3) Minorities face higher consequences if deposed from power than members of a majority, and they are easier to depose, so they have both incentive to rule well (reduce cost of defense), and to maintain rule(preserve their investments). (The HAN, RUSSIANS/Muscovites), and the TEUTONS/Germanics understood this. The Europeans no longer do. They lost this sentiment in the world wars. Aside from Jefferson’s attempt to codify natural law in an extant document and order, America has been a very bad influence on the world since its revolution.)
4) The more thorough the rule of law, the higher the trust, the faster the economic velocity. So, Rule of law (common, judge-discovered, natural law) is more important in producing good policy than the form of government if the aristocracy (martial class) is large enough. If a professional bureaucracy can form prior to the expansion of the franchise, then Continental Law can function as well as Common Law with a smaller aristocracy (martial class).
5) So, most civilizations fail to defeat i) Malthus, ii) Rent Seekers(corruption), iii) Familism(corruption) for any one of these reasons: (a) inability to form a military/martial/nobility class capable of enforcing rule of law and profiting from its enforcement (Nobility). (b) inability to concentrate wealth without ever-expanding corruption (Homogeneity), (c) inability to direct proceeds to the production of commons(universalism), (d) inability to create a class capable of sustained policy development (minority control)
So it’s not so much that it’s minority rule, but that it’s CONSISTENT rule, with intertemporal incentives, while still able to ‘throw the bums out’, with rule of law limiting their actions, and suppressing corruption. And minority rule tends to be more consistent. (And monarchies were more tolerant.)
Net: incentives of representative governments constantly trying to hold to their positions produce the worst policy because they have the worst of all incentives: urgency and unaccountability.

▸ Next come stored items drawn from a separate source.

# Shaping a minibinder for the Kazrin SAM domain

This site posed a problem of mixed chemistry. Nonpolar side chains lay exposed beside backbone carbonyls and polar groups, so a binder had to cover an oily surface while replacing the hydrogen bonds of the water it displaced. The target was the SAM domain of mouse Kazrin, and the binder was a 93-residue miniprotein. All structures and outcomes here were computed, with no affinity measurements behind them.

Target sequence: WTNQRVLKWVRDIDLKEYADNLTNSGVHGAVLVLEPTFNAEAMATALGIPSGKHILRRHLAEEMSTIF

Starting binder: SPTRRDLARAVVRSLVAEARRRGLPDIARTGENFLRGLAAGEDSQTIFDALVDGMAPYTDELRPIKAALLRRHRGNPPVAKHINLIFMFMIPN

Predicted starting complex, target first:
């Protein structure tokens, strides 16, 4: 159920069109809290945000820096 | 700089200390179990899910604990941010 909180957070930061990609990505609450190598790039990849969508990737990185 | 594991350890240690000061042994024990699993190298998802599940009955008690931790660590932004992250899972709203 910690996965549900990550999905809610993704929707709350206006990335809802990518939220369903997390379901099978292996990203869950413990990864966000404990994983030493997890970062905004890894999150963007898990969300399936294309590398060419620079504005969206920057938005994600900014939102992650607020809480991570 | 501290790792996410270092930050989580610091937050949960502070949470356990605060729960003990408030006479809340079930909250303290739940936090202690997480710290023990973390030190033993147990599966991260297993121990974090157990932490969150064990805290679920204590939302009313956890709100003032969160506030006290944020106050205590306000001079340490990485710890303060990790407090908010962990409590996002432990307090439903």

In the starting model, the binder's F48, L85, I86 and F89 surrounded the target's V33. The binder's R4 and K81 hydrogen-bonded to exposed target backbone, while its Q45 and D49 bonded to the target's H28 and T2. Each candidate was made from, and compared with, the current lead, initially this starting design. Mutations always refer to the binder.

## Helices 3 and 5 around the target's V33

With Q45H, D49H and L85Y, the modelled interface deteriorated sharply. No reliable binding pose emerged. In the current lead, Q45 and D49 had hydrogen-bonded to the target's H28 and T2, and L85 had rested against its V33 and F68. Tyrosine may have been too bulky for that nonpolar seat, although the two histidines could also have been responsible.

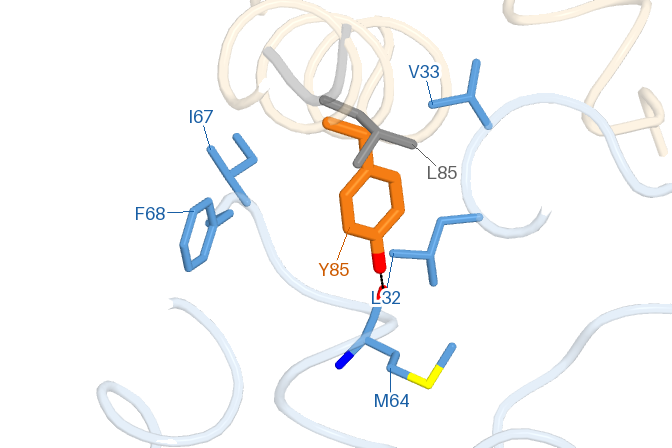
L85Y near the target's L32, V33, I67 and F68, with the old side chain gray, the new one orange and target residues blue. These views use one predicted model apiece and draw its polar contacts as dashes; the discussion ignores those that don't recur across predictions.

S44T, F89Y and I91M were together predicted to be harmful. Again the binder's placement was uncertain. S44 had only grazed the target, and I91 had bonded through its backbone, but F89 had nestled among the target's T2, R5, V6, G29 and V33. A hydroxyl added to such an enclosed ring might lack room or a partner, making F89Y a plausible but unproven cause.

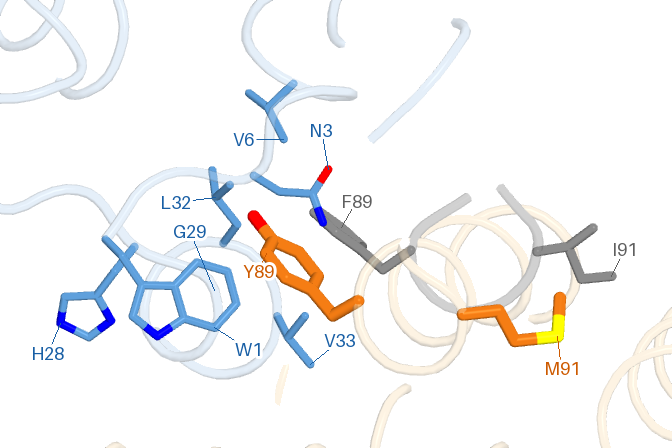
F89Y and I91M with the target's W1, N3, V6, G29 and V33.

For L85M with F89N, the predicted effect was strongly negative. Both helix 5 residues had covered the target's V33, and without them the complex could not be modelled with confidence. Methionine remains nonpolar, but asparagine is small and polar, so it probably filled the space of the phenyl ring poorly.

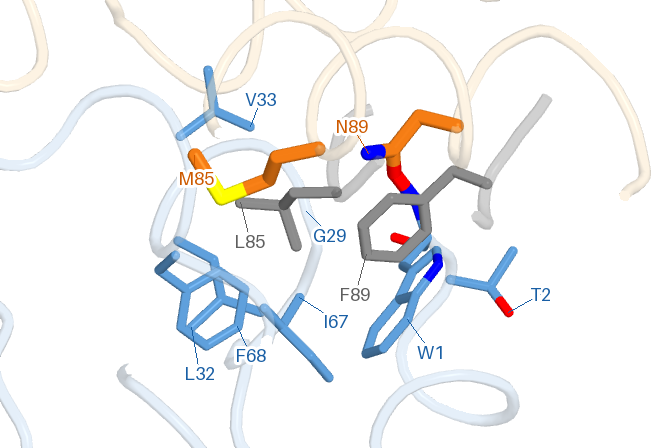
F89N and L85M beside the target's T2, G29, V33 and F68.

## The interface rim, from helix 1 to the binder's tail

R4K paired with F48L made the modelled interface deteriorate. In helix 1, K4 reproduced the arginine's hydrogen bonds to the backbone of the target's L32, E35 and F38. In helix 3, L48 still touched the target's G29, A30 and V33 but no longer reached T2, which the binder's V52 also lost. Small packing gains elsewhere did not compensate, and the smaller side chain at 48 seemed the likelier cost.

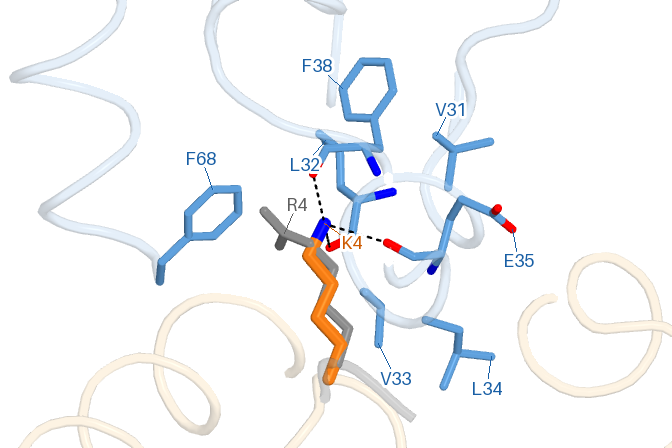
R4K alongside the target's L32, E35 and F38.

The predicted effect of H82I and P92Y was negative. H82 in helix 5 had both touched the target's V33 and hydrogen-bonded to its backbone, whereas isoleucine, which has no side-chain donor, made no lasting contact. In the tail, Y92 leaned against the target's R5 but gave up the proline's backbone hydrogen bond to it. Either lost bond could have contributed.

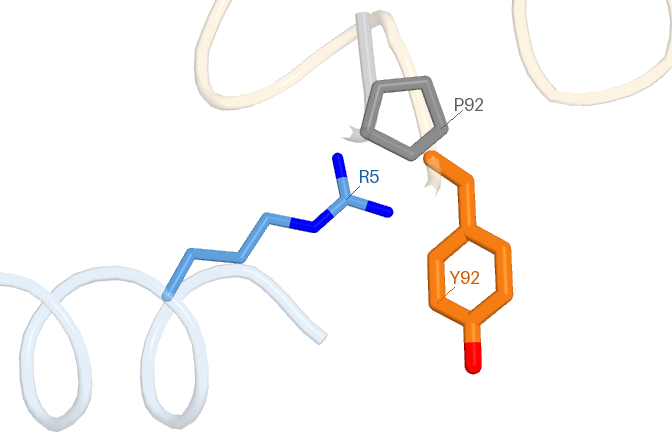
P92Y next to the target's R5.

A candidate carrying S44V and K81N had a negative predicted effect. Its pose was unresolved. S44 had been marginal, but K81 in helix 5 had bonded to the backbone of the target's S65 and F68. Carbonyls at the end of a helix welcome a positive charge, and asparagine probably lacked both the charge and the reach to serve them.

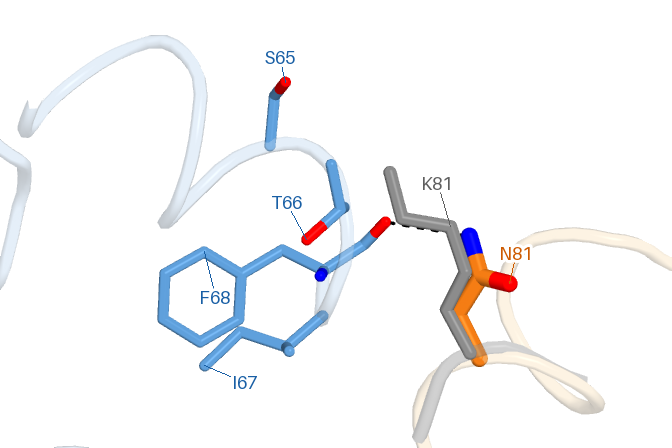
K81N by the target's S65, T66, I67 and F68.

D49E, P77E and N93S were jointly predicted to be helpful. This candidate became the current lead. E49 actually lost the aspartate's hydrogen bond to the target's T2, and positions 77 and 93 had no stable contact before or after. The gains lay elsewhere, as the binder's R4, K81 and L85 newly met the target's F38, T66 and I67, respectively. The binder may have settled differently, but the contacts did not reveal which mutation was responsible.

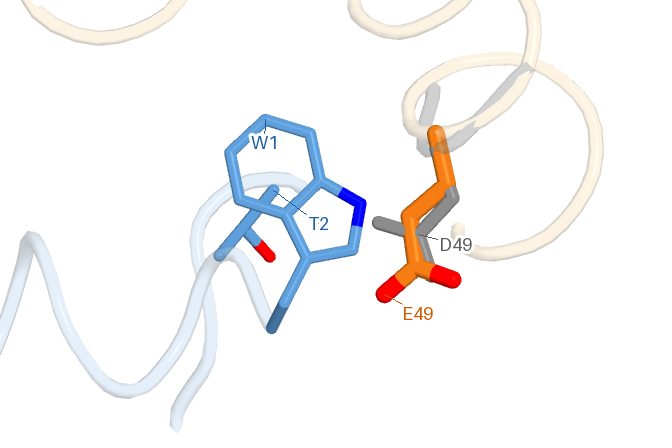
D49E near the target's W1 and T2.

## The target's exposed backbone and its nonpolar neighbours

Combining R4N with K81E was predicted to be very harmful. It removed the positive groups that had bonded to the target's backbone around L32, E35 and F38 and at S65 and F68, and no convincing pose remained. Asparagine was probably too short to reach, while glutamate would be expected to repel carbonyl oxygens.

Reversal: If you are in a heterogeneous, tribal, familial, civilization, lacking a militia (universal military), and a large enough middle class to demand and require rule of law, and if you have its opposite (universal theocracy), and if you do not have harsh winters to reduce the size of the underclasses without invoking moral hazard, you will have a very difficult time creating prosperity compared to a homogenous, outbred, militial civilization, with harsh winters, and putative rule of law. Nobility makes an administrative class, makes a middle class makes a working class, makes an over-reproductive underclass, and rents expand by all classes until the civilization is fragile or stagnant and cannot respond to shocks or competitors.